In a few cases, it has been observed that there has been contact with teratogens, which are responsible for defects at birth, several weeks after
conception. Some theories also involve factors in the environment; however studies haven’t proven these yet.
People suffering from AS seem to have functional parts of their brains affected. Some studies on neuroanatomy as
well as observed exposures to teratogens while the fetus is developing show that some link may exist with changes in how the brain works. This
involves the neural circuitries responsible for how a person thinks or acts.
A study has demonstrated that people who have AS have neural systems that have exhibited delay in the development
of their ability to imitate. There have also been some studies for abnormal imitative abilities due to activation progressions in the cortex.
Some other hypotheses are trying to figure out probable malfunctions when it comes to serotonin or the
cerebellum.
During normal pediatric check-ups, the screening of the development process is crucial in finding early symptoms of
abnormalities.
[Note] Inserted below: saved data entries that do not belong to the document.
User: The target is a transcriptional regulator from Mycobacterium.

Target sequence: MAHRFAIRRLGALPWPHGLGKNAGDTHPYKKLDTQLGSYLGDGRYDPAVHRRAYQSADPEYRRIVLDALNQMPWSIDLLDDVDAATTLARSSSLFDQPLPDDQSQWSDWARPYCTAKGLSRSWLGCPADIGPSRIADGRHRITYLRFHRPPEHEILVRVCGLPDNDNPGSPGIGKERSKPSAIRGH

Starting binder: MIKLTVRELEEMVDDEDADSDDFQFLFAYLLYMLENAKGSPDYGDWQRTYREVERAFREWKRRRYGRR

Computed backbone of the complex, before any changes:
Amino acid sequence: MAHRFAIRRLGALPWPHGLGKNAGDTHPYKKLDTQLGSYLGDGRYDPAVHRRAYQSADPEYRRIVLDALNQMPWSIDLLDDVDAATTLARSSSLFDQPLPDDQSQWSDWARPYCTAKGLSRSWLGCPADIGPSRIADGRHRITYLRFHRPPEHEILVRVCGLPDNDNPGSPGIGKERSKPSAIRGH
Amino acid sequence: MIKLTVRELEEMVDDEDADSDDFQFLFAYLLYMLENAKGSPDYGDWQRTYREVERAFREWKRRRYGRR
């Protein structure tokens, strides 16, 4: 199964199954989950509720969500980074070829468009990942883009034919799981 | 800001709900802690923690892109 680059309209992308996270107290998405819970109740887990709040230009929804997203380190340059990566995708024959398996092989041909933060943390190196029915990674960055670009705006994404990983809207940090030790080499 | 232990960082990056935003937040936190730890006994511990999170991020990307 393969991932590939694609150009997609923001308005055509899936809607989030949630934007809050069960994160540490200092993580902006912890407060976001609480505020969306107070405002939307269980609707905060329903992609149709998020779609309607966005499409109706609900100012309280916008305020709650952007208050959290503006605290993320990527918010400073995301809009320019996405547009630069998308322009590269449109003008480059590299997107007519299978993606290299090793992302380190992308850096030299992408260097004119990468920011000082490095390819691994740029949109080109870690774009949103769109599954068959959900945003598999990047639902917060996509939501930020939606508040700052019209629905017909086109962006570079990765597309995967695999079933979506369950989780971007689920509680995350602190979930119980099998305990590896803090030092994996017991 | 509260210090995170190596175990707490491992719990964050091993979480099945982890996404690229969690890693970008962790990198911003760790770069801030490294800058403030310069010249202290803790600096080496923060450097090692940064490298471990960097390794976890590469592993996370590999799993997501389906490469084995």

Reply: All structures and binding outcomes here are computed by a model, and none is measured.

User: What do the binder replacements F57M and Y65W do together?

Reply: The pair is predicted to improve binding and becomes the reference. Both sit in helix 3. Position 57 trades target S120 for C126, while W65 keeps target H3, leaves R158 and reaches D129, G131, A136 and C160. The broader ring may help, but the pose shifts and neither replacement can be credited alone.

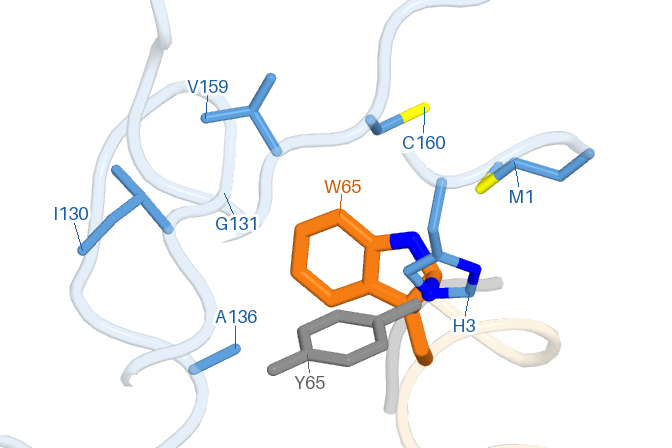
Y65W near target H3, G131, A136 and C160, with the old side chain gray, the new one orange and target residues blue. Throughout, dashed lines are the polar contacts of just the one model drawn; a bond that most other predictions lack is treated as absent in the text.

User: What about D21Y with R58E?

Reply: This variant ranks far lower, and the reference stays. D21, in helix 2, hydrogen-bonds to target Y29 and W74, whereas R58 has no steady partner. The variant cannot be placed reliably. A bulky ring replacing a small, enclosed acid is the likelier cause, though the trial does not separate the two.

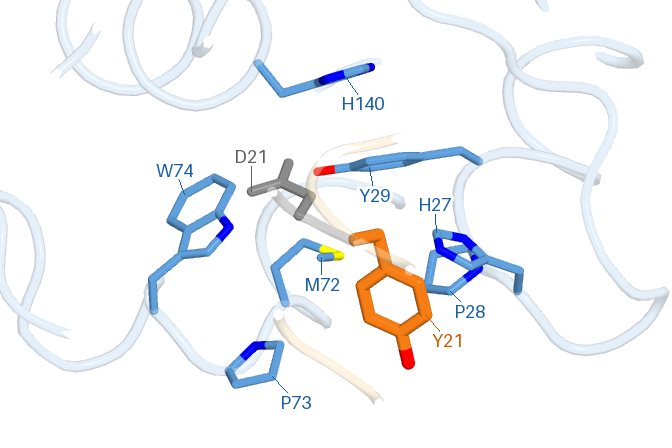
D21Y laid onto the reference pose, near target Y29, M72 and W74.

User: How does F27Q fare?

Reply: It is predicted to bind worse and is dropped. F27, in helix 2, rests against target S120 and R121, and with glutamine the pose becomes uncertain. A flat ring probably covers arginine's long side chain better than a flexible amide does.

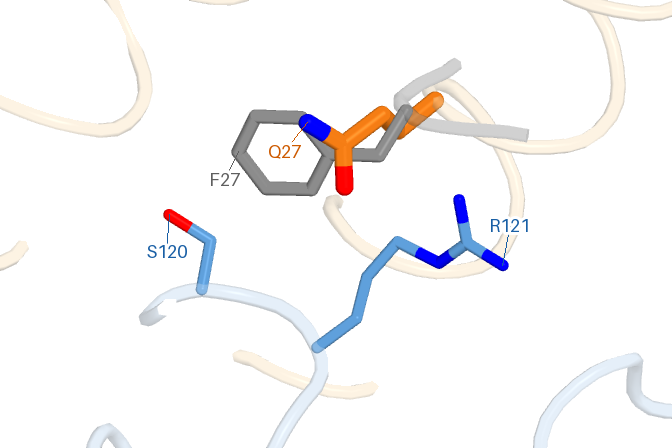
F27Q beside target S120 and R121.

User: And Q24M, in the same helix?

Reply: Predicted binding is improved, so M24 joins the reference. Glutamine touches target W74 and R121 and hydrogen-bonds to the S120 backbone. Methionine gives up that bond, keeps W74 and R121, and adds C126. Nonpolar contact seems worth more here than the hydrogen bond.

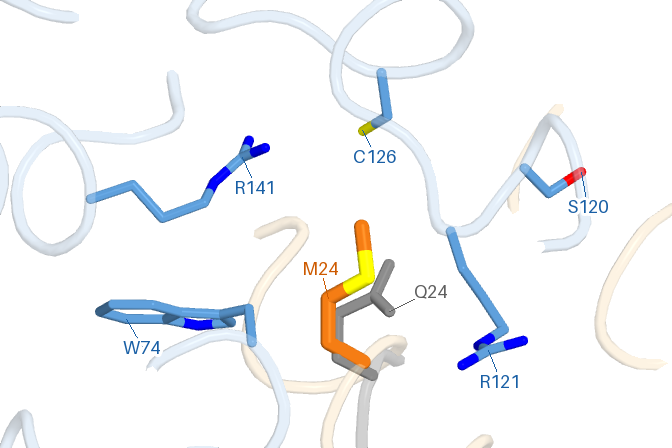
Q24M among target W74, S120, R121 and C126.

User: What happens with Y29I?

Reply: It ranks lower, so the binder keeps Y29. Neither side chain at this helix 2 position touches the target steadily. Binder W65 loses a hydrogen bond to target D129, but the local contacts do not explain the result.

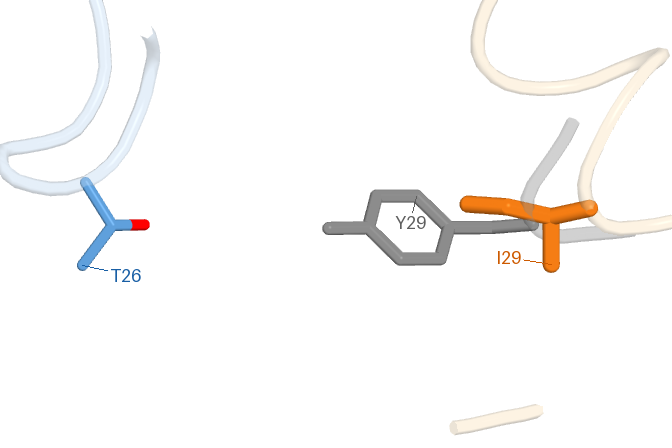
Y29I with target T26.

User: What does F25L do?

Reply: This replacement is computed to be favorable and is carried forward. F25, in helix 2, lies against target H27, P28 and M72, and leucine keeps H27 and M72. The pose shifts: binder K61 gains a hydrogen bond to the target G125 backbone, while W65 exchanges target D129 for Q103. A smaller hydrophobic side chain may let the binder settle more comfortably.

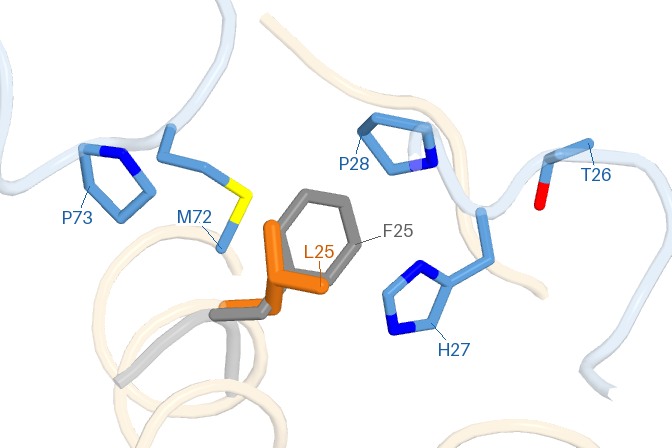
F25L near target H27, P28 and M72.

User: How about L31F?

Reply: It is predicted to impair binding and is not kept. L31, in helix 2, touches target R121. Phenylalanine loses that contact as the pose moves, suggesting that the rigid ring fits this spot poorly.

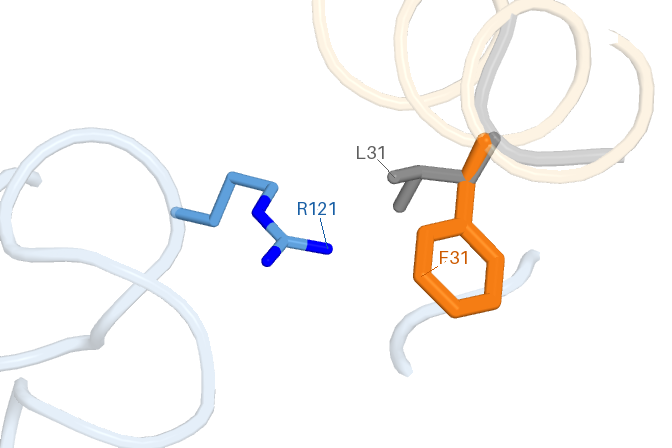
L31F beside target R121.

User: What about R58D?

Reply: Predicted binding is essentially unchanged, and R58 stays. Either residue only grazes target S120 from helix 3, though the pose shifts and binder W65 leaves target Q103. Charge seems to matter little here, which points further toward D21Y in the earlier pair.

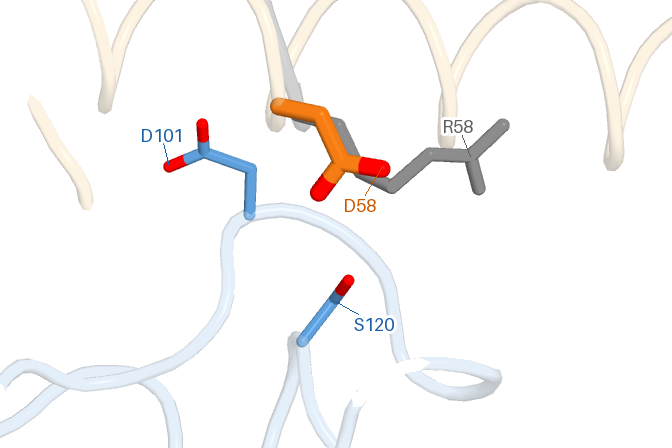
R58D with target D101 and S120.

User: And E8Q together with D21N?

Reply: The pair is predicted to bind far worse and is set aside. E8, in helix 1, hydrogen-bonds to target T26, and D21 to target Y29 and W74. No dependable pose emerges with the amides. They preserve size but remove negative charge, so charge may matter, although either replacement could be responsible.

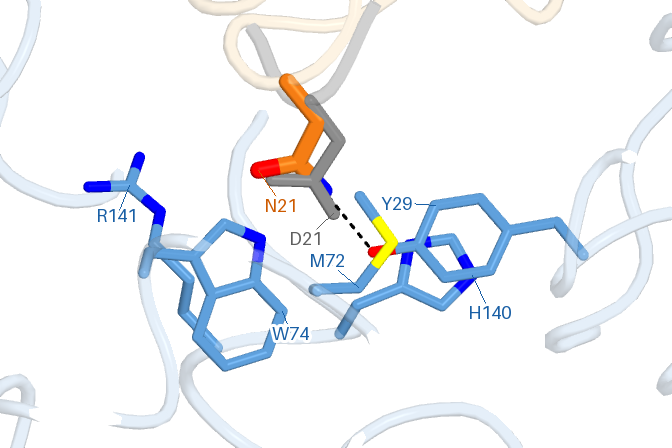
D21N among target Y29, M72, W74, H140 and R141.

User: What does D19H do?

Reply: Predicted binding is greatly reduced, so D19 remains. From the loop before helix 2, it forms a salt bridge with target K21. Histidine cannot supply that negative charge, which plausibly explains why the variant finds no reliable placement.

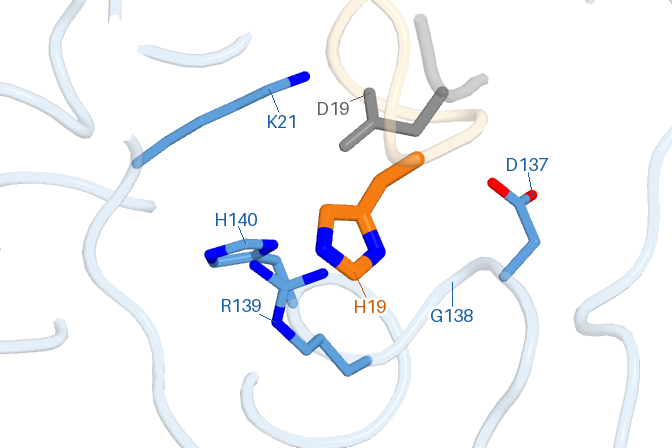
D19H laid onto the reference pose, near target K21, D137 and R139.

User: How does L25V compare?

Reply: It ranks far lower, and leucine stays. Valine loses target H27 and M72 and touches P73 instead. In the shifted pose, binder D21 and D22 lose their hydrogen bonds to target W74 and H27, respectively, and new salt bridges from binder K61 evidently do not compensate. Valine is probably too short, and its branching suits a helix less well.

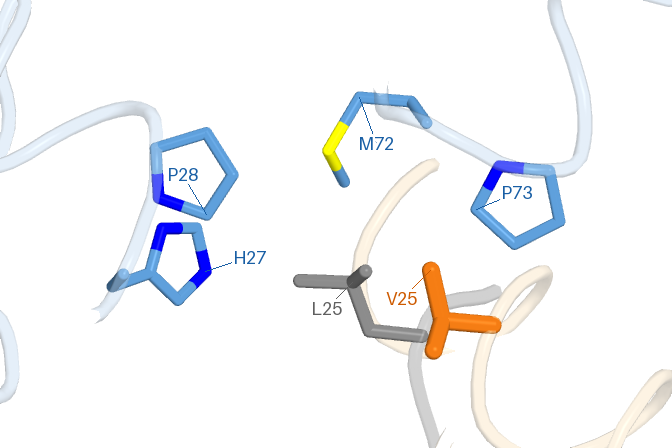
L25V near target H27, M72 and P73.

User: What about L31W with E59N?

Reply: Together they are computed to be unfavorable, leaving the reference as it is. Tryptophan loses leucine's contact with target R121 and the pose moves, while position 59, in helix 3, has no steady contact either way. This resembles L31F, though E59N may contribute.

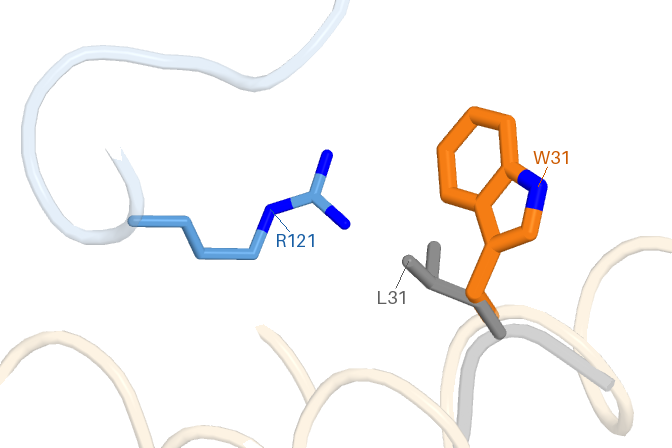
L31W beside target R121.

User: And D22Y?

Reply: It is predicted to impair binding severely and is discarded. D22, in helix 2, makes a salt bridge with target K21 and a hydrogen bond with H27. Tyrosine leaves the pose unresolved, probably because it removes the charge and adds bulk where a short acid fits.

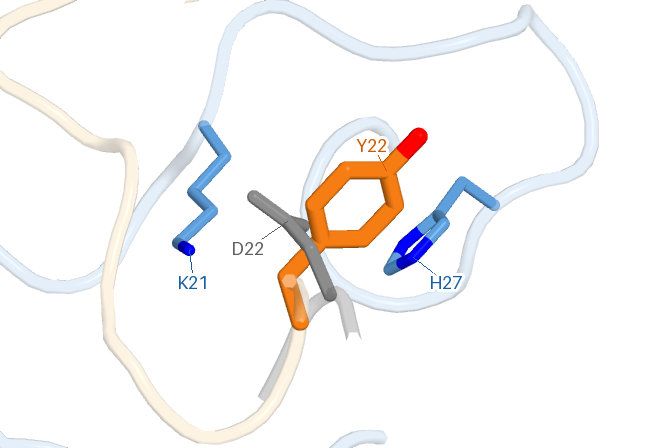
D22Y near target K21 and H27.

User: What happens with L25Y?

These might be observed even at just thirty months. Some screening tools that have been used in diagnosing AS include the
Aspergers Syndrome Diagnostic Scale or ASDS, the Childhood Asperger Syndrome Test or CAST, the Gilliam Asperger's Disorder Scale or GADS,
the Autism Spectrum Screening Questionnaire or ASSQ, the Autism Spectrum Quotient or AQ and the Krug Asperger's Disorder Index or KADI. However,
even though these are methods of screening, they have all not been proven to differentiate AS from other kinds of ASD.
U.S. and standard criterion for identifying AS criteria requires that there must be a marked inability to function
well in a normal setting.
As for standard international criteria, a diagnosed case of Asperger’s Syndrome has to display:
Impaired interactions in society.
Repeated, stereotyped ways of behaving, actions and interests displayed without marked delays in speech and
development of the cognitive faculties.
Usually, a child is diagnosed when he or she is at an age between four and eleven. By employing assessments in
cognition, psychomotor functions, verbal and non-verbal abilities, a general and neurological diagnosis is made.
Improper identification happens frequently and this may cause trauma in an individual and members of the family.
Medicine given due to an incorrect diagnosis could cause exhibited behaviors to get worse. When a diagnosis has not been made or if a
misdiagnosis occurs, and it isn’t rectified until the adult stage, AS can become more problematic. This is due to the particular effects of AS
being dependent on age. Diagnosing autism wrongly could indicate attention-deficit hyperactivity disorder or ADSD instead. Delays also
occur due to the expenses involved in making assessments.